Compositor, pesquisador da música popular brasileira, artista plástico, ator, escritor e presidente de honra da Mangueira, Nelson Sargento é o que a gente pode chamar de um militante do samba. Com mais de 400 composições, compôs o primeiro samba-enredo, “Primavera”, também chamado “As quatro estações”, em parceria com o padrasto, Alfredo Português, em 1955. Aprendeu a tocar violão com Aluísio Dias, Cartola, Nelson Cavaquinho e Geraldo Pereira, passando a musicar os versos feitos pelo pai adotivo, que, apesar de português, era excelente letrista de samba.
A intimidade com as tintas começou cedo, aos 17 anos de idade, pintando paredes, mas a primeira exposição aconteceu na casa do jornalista Sérgio Cabral e o primeiro quadro foi vendido para Paulinho da Viola.

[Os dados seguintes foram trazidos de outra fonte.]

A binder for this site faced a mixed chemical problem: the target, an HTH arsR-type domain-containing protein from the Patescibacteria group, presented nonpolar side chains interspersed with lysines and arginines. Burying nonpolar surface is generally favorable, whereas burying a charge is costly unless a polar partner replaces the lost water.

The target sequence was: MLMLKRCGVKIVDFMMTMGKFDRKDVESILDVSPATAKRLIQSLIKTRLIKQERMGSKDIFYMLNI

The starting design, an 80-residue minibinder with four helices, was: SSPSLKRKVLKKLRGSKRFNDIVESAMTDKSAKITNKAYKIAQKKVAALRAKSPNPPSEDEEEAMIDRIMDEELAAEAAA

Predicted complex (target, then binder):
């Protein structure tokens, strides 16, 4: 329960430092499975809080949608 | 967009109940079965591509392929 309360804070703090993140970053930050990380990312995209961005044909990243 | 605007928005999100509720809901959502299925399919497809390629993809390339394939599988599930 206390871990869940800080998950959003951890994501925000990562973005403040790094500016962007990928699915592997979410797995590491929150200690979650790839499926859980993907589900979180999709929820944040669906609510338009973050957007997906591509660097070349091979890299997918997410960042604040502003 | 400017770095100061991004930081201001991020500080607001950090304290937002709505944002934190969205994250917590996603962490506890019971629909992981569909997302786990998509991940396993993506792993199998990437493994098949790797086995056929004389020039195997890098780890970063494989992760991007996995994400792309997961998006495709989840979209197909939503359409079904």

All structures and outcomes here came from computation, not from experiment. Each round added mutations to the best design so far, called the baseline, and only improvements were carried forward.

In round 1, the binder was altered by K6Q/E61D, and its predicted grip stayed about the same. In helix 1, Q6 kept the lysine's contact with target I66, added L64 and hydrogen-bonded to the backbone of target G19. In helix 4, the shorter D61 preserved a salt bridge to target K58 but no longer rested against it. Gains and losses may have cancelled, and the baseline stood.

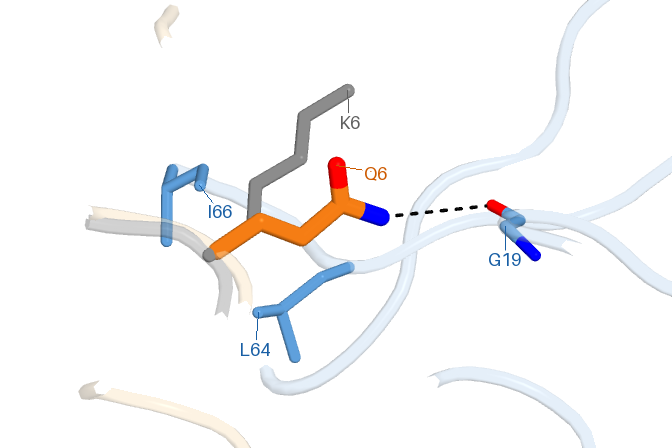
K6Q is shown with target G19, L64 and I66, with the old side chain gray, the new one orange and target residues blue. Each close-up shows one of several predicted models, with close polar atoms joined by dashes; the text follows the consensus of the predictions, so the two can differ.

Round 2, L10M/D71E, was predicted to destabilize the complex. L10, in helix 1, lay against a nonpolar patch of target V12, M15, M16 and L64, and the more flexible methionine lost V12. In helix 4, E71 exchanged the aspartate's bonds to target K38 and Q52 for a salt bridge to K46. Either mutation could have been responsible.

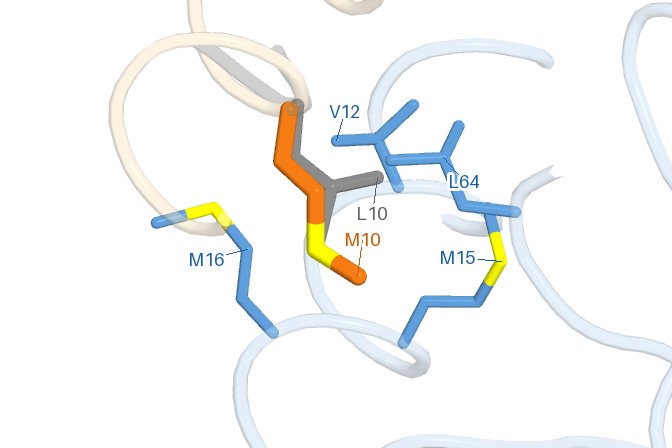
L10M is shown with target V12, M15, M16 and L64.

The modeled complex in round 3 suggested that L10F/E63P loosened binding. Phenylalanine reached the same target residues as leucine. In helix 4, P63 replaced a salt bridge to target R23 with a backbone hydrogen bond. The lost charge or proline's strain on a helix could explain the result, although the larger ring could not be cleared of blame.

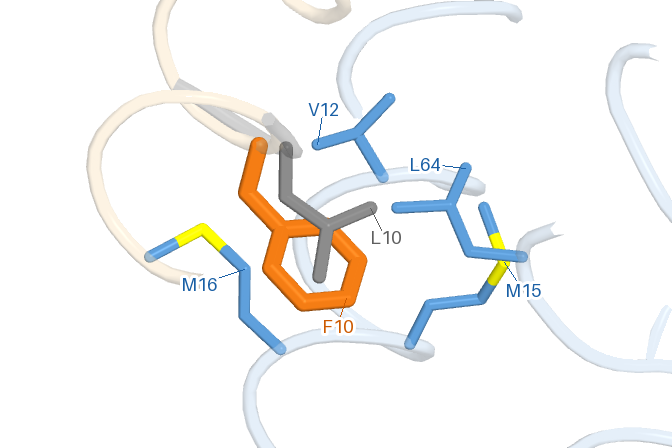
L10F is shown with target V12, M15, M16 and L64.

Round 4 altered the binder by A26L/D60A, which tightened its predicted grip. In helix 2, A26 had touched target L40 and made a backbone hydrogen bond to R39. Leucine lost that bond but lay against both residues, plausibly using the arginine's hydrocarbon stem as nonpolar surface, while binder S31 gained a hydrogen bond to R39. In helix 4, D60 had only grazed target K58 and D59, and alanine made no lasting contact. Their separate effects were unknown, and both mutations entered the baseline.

A vida de Nelson Sargento é dedicada à arte e à cultura. Ao longo desses 96 anos fez música, pintou quadros, escreveu livros, atuou como ator e, como não poderia deixar de ser, é um apaixonado por boteco. Como nós. E o seu amor pelos botecos da vida está na letra de alguns dos seus sambas.
“Fui fazer o meu samba. Na mesa de um botequim. Depois de umas e outras. O samba ficou assim”.
O BTC faz coro ao lamento da comunidade do samba e da Mangueira, em particular. Saudades eternas, Sargento!